1. A mutual interference resistant bernoulli chuck, comprising:

the sucker comprises a sucker main body (1), wherein a sucker core (2) is assembled on the sucker main body (1), high-speed air flow is formed between the sucker main body (1) and the sucker core (2), and a negative-pressure air flow channel (3) is formed near the sucker core (2);

the suction cup comprises a suction cup main body (1) and a backing ring (4) which is fixed on the suction cup main body (1) in a surrounding mode and forms a negative pressure surface, wherein a plurality of air outlet holes (5) are formed in the suction cup main body (1) in a penetrating mode, the length direction of each air outlet hole (5) is perpendicular to one surface of the suction cup main body (1) and forms the negative pressure surface, and an air outlet groove (6) for allowing air to enter the air outlet holes (5) from an air flow channel (3) and not allowing the air to be discharged from the side surface is formed in the backing ring (4); the method comprises the steps of,

the suction cup is arranged on the suction cup main body (1), and is connected with external air supply equipment through an air pipe, and the first air nozzle (7) is communicated with the air flow channel (3).

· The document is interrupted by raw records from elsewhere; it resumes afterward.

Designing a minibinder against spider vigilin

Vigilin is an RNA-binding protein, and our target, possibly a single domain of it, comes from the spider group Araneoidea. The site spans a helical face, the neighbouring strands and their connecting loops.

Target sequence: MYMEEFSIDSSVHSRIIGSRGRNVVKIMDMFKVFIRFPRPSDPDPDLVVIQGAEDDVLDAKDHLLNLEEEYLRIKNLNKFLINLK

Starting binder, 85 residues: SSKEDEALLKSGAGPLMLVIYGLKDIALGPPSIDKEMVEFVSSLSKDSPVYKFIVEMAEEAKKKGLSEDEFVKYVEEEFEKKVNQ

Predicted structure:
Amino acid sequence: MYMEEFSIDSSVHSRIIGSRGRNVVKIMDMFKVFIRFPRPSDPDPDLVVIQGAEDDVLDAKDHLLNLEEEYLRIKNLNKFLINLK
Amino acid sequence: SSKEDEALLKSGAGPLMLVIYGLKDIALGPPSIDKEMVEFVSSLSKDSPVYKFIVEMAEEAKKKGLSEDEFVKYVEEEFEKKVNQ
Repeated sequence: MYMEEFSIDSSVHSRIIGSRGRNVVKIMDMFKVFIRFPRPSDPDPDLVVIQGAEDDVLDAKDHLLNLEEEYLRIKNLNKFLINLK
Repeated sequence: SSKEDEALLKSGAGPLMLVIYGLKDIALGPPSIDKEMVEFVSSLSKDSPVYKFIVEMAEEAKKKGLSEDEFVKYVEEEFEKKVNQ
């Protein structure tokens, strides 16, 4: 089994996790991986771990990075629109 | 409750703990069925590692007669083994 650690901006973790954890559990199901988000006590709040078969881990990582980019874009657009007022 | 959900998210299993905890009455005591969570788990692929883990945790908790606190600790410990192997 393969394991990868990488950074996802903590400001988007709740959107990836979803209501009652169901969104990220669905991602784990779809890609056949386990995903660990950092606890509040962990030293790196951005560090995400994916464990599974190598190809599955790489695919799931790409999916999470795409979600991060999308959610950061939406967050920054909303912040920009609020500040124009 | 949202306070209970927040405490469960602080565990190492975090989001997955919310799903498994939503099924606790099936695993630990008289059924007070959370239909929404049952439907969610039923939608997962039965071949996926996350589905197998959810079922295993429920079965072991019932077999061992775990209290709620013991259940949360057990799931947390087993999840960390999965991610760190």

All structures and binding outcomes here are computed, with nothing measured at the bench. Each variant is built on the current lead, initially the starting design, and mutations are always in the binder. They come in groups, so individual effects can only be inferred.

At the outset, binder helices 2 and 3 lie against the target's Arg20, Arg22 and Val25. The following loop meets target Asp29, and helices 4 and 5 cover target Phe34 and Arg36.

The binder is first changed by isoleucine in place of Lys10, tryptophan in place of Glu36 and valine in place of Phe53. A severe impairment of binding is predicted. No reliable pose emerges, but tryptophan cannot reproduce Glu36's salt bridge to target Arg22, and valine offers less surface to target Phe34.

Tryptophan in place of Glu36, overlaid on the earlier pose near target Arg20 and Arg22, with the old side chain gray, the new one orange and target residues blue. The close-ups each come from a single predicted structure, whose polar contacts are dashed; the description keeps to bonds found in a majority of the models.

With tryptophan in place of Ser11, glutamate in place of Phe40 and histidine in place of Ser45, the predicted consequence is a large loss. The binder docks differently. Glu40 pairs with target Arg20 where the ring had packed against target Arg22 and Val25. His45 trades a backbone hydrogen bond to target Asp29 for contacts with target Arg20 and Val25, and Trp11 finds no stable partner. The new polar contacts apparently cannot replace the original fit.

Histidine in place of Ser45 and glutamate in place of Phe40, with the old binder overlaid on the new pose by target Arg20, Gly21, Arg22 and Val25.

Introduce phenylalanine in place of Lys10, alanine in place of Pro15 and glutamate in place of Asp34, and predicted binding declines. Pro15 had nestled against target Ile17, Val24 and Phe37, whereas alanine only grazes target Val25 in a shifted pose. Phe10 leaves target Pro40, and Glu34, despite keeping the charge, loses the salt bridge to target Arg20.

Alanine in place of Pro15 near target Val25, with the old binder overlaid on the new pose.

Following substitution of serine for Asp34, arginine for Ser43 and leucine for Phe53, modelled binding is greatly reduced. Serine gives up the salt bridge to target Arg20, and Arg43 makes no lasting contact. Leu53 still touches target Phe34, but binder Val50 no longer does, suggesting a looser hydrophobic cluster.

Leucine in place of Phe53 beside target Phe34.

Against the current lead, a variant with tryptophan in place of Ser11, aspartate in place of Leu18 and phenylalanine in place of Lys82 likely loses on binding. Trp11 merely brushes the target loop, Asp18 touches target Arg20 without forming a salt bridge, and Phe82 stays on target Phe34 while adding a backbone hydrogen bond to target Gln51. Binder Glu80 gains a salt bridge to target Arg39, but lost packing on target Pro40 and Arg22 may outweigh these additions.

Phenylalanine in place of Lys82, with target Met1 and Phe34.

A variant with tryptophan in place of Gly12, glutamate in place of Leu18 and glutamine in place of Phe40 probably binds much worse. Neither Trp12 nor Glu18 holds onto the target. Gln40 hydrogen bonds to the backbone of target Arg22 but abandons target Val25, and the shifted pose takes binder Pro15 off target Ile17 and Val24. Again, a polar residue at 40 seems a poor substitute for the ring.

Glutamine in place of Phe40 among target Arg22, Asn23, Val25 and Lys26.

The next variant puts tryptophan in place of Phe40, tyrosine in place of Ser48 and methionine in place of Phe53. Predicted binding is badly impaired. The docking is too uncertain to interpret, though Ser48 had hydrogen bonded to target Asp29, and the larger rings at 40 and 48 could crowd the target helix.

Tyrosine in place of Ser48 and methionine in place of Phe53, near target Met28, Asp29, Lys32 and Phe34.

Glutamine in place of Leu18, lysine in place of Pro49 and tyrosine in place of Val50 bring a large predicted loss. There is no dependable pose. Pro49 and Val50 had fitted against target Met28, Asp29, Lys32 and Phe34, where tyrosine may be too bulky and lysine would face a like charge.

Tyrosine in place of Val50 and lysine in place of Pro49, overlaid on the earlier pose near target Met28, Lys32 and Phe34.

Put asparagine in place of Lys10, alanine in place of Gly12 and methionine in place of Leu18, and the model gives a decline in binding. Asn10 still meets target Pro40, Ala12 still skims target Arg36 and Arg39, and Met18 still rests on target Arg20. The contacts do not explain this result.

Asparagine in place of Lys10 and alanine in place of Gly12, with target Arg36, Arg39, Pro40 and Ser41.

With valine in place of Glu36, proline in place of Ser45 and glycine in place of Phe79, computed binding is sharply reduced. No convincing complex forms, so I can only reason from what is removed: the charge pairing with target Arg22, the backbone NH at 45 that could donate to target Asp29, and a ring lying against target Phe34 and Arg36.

2. The anti-interference bernoulli chuck of claim 1, wherein: the sucker core (2) comprises a main board (8) and a mounting block (9) which is fixed on the main board (8) and used for being connected with the sucker main body (1), the mounting block (9) is connected with the sucker main body (1) in a sealing way, and an air flow channel (3) is formed among the mounting block (9), the main board (8) and the sucker main body (1).

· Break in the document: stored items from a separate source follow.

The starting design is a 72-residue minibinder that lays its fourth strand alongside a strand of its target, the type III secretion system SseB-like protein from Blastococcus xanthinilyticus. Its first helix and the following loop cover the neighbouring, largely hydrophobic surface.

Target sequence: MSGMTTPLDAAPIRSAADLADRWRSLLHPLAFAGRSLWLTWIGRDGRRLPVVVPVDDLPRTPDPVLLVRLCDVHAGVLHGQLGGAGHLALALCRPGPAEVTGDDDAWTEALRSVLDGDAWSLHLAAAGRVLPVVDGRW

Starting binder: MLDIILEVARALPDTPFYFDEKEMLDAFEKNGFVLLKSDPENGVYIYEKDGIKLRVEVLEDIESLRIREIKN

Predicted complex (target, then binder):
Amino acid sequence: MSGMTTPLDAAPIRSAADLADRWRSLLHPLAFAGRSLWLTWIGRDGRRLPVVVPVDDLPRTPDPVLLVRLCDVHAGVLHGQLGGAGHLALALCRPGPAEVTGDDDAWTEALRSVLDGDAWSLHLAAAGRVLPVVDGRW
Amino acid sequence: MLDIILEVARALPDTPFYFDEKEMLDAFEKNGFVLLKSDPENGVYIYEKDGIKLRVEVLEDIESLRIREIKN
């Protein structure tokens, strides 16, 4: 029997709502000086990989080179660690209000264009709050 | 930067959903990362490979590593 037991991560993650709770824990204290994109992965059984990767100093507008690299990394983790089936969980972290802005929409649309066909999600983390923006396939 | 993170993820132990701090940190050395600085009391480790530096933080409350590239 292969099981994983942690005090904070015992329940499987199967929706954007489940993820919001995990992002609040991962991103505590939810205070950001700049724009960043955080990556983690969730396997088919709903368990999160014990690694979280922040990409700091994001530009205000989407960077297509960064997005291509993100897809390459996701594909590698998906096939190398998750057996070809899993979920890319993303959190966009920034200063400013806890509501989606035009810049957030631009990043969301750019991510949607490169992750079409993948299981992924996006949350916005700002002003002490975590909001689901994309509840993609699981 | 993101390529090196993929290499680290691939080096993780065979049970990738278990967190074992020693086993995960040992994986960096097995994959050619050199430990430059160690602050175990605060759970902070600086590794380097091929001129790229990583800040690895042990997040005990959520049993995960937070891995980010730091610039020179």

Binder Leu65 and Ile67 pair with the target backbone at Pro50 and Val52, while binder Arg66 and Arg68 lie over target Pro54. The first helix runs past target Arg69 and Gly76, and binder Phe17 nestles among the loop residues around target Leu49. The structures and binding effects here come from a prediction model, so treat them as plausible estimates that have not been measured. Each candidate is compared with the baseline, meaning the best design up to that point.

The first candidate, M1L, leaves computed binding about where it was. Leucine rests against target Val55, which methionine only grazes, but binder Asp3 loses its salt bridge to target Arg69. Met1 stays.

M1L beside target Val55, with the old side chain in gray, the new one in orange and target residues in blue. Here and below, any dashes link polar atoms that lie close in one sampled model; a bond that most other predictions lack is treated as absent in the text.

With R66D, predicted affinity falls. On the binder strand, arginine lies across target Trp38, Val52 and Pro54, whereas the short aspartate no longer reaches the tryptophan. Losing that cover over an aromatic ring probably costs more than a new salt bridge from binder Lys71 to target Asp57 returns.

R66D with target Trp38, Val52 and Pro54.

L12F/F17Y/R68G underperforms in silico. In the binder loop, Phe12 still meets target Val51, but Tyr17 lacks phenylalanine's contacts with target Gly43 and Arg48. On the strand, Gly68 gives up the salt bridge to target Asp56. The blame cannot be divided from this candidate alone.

3. The anti-interference bernoulli chuck of claim 2, wherein: one surface of the mounting block (9) connected with the sucker main body (1) is provided with a sealing ring (10) in a surrounding mode.

4. The anti-interference bernoulli chuck of claim 3, wherein: the suction cup is characterized by further comprising a second air tap (11) arranged on the suction cup main body (1), the second air tap (11) is connected with external air blowing equipment through an air pipe, an air blowing hole (12) is formed in the main board (8) and the mounting block (9) in a penetrating mode, and the air blowing hole (12) is located in the sealing ring (10) and communicated with the second air tap (11).

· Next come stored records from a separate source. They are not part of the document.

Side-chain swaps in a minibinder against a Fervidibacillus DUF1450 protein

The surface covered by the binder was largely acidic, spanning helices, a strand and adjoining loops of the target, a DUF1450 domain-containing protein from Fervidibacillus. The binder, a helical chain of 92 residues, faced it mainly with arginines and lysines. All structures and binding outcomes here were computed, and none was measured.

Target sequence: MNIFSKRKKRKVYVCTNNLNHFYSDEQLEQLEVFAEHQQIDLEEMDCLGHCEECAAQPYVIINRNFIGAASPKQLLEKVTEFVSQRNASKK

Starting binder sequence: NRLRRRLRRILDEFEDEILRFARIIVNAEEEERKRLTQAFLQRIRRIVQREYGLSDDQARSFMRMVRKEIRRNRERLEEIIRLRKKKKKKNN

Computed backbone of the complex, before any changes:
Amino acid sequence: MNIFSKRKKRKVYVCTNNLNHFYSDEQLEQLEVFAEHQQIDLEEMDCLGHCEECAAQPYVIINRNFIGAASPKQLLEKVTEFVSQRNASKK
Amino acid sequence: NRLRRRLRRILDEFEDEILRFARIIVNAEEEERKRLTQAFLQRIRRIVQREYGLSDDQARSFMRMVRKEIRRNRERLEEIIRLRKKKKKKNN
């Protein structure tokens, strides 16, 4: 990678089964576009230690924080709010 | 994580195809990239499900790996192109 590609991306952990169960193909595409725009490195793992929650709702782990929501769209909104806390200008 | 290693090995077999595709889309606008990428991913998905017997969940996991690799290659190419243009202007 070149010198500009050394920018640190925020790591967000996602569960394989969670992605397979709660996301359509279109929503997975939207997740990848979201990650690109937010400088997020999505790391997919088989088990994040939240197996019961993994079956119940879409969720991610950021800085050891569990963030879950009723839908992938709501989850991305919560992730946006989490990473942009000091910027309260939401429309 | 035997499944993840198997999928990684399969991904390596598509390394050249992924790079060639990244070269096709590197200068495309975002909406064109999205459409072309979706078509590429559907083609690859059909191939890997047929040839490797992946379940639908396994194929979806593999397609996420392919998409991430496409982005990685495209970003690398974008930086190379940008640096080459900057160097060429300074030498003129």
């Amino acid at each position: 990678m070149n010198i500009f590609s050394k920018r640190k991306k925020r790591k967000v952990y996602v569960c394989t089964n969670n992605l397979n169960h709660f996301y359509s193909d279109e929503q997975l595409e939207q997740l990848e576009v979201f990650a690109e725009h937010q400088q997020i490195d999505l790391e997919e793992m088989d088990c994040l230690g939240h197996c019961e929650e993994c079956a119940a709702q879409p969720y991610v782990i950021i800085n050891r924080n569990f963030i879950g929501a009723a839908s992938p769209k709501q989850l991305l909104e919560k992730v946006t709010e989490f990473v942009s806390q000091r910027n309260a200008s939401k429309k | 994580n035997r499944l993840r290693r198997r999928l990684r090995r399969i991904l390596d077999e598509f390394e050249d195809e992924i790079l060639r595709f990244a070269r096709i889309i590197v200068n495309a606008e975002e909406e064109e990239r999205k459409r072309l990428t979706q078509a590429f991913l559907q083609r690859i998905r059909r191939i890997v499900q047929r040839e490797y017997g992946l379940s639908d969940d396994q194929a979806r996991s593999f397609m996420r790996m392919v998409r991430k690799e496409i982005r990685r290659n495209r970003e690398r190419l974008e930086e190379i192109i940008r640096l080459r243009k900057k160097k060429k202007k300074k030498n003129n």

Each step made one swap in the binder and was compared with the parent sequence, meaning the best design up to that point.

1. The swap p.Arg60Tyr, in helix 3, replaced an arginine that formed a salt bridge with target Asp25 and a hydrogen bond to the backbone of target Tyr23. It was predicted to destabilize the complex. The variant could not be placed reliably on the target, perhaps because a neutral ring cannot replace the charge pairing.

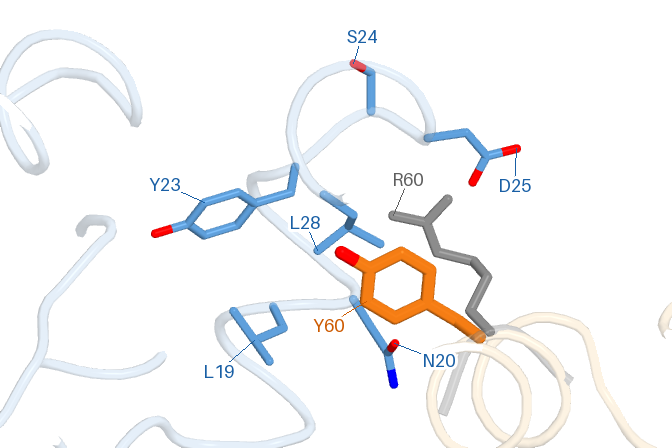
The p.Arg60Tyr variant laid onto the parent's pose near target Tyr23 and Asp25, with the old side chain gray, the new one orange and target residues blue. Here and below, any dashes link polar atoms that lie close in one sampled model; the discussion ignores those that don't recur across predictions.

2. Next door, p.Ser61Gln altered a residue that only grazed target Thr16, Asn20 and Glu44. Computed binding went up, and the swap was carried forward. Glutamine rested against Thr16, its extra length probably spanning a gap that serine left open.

5. The anti-interference bernoulli chuck of claim 1, wherein: the photovoltaic cell is characterized by further comprising a plurality of cushion blocks (13) fixed on the sucker core (2), wherein one surface of each cushion block (13) contacted with the photovoltaic cell is flush with one surface of each cushion ring (4) contacted with the photovoltaic cell.

6. The anti-interference bernoulli chuck of claim 1, wherein: the automatic suction device also comprises a connecting frame (14) which is fixed on the sucker main body (1) and is used for being connected with the conveying mechanical arm.